Il paziente di oggi è uno stronzo colossale, lo stronzo per eccellenza, e probabilmente anche un pezzo di merda.
Ma è un paziente e come tale ha una sacralità che deve essere mantenuta sino alla fine. Una sacralità che deve essere tutelata dalla nostra professionalità. Anche se è un caso immaginario, è ricalcato sulla nostra pratica clinica e su quello che vediamo quotidianamente.
Mettiamogli un bel nome intriso di sicilianità ed andiamo avanti.
Rosario
Rosario è una “cardaredda” (recipiente metallico a forma di cono tronco con due manici alle estremità usato solitamente in edilizia) di fattori di rischio cardiovascolare. È uno di quelli che giunge in Area di Emergenza per dolore toracico gettando la sigaretta accesa davanti la porta del Pronto Soccorso. Ne vediamo tanti.
Crea già disordini al Triage saltando tutta la fila e facendo alzare la persona che si stava registrando.
Lamenta un dolore toracico gravativo risoltosi da pochi minuti. Ha sudato e ha avuto mancanza di fiato. Dice che si “scantò”. Lo intravedi mentre sei di passaggio e capisci che la giornata è fatta.
Un tema caldo
Oggi non tratteremo la gestione dei soggetti caratteropatici in Area di Emergenza ma di un argomento a me molto caro: la dimissione contro il parere dei sanitari od il rifiuto delle cure. Cercheremo di affrontare il tema del consenso informato e nello specifico del dissenso informato. È un argomento spinoso, caldo e pieno di insidie, sia per per noi operatori che per il paziente che rischia di andare incontro ad un danno o ad un evento avverso che non riteneva possibile. La tutela del paziente in questo momento delicato risulta essere un nostro dovere, un nostro obbligo non solo morale, ma anche legale.
Se ha firmato che problema c’è…
Sebbene molti sarebbero tentati di esclamare un “macciocapatondiano” (passatemi il termine) “Ma a me che cazzo me ne fotte a me tanto ha messo firma” tentando di eludere il problema, in realtà la situazione non è così semplice e di immediata risoluzione.
Il consenso informato (o il dissenso alle cure mediche)
E’ un elemento cruciale nell’ambito della pratica medica e del rapporto medico-paziente che risulta fondamentale per garantire il rispetto dell’autonomia del paziente, il nostro buon operato e l’etica medica.
Capita spesso di vedere verbali di Pronto Soccorso in cui l’interruzione del percorso di cura è sancito dalla frase “rifiuta osservazione” o “sollecita dimissione contro il parere dei sanitari”. Sono cose che ti fanno sobbalzare sulla sedia.
La documentazione clinica ed il percorso di cura si interrompono bruscamente e non vi è traccia di comunicazione tra medico e paziente, nè il tentativo da parte del sanitario di trattenere il paziente.
In questi verbali non traspare la comunicazione tra medico e paziente, la presa in carico del problema e la tutela del malato.
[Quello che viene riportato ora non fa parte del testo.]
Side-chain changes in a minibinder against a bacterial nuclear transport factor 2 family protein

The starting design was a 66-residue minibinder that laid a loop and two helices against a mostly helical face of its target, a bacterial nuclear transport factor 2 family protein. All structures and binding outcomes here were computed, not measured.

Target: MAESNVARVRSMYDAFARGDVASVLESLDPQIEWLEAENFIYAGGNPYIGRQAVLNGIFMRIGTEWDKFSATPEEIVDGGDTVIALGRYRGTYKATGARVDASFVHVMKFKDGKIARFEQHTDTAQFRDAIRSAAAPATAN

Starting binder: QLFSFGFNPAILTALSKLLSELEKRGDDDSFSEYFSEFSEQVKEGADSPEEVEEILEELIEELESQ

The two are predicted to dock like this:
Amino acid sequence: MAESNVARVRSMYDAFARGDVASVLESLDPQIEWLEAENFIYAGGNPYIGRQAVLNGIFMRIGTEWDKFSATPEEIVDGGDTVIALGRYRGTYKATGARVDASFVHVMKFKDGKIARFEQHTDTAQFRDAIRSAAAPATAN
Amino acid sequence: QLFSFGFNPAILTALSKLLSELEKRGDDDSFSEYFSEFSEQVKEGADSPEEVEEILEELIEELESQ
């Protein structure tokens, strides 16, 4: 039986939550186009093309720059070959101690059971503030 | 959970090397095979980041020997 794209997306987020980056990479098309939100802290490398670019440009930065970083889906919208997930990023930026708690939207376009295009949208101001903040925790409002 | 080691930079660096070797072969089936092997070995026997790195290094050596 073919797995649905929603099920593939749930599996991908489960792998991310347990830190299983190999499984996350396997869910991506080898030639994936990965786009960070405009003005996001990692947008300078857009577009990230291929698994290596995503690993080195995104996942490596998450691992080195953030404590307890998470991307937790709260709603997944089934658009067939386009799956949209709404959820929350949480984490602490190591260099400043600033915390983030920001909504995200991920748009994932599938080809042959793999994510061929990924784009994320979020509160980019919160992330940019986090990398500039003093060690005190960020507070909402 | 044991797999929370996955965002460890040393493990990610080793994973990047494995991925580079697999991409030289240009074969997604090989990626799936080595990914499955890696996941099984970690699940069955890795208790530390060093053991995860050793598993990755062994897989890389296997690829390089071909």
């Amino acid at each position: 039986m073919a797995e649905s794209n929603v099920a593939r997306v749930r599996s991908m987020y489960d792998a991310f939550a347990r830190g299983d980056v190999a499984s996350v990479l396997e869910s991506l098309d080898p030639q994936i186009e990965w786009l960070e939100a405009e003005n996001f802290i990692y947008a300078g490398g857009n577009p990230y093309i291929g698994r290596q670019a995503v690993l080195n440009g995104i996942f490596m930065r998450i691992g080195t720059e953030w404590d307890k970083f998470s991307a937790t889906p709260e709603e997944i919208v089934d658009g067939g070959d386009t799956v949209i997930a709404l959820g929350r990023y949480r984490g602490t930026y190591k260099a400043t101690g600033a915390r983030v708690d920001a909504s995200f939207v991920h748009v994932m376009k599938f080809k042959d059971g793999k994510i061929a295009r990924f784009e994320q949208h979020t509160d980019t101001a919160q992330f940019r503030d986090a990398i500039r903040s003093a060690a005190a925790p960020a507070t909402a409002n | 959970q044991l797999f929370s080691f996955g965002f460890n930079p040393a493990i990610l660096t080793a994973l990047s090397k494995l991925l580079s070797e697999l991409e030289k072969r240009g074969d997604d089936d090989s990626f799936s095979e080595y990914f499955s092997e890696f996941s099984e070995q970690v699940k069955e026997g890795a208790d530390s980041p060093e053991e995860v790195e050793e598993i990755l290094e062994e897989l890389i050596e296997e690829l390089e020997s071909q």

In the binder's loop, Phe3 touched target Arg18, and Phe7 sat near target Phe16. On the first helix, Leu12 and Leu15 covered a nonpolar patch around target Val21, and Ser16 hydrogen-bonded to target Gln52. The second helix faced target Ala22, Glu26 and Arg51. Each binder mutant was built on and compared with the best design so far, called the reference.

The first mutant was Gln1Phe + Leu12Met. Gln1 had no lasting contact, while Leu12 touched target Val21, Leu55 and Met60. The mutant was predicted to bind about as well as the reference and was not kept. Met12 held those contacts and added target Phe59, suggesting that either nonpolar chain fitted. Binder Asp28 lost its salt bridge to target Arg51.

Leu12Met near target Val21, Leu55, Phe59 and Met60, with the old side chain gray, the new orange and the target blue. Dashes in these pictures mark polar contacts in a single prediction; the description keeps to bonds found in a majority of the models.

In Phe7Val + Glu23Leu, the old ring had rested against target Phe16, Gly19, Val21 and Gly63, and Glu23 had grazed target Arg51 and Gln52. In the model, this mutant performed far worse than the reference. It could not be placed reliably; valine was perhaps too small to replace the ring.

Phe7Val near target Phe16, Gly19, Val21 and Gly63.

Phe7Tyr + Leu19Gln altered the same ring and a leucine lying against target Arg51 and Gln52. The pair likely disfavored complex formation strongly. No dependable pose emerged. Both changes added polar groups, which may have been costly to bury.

Non si evince cosa il paziente abbia rifiutato e cosa il paziente abbia compreso della propria problematica. Non si capisce se il paziente ha compreso i rischi cui va incontro o se è stato indotto alla firma. Ciò rappresenta un vulnus nel percorso di cura. La mancata tutela del paziente si riflette su una documentazione che non tutela, in caso di contenzioso, il sanitario (lo pone in situazioni davvero pericolose).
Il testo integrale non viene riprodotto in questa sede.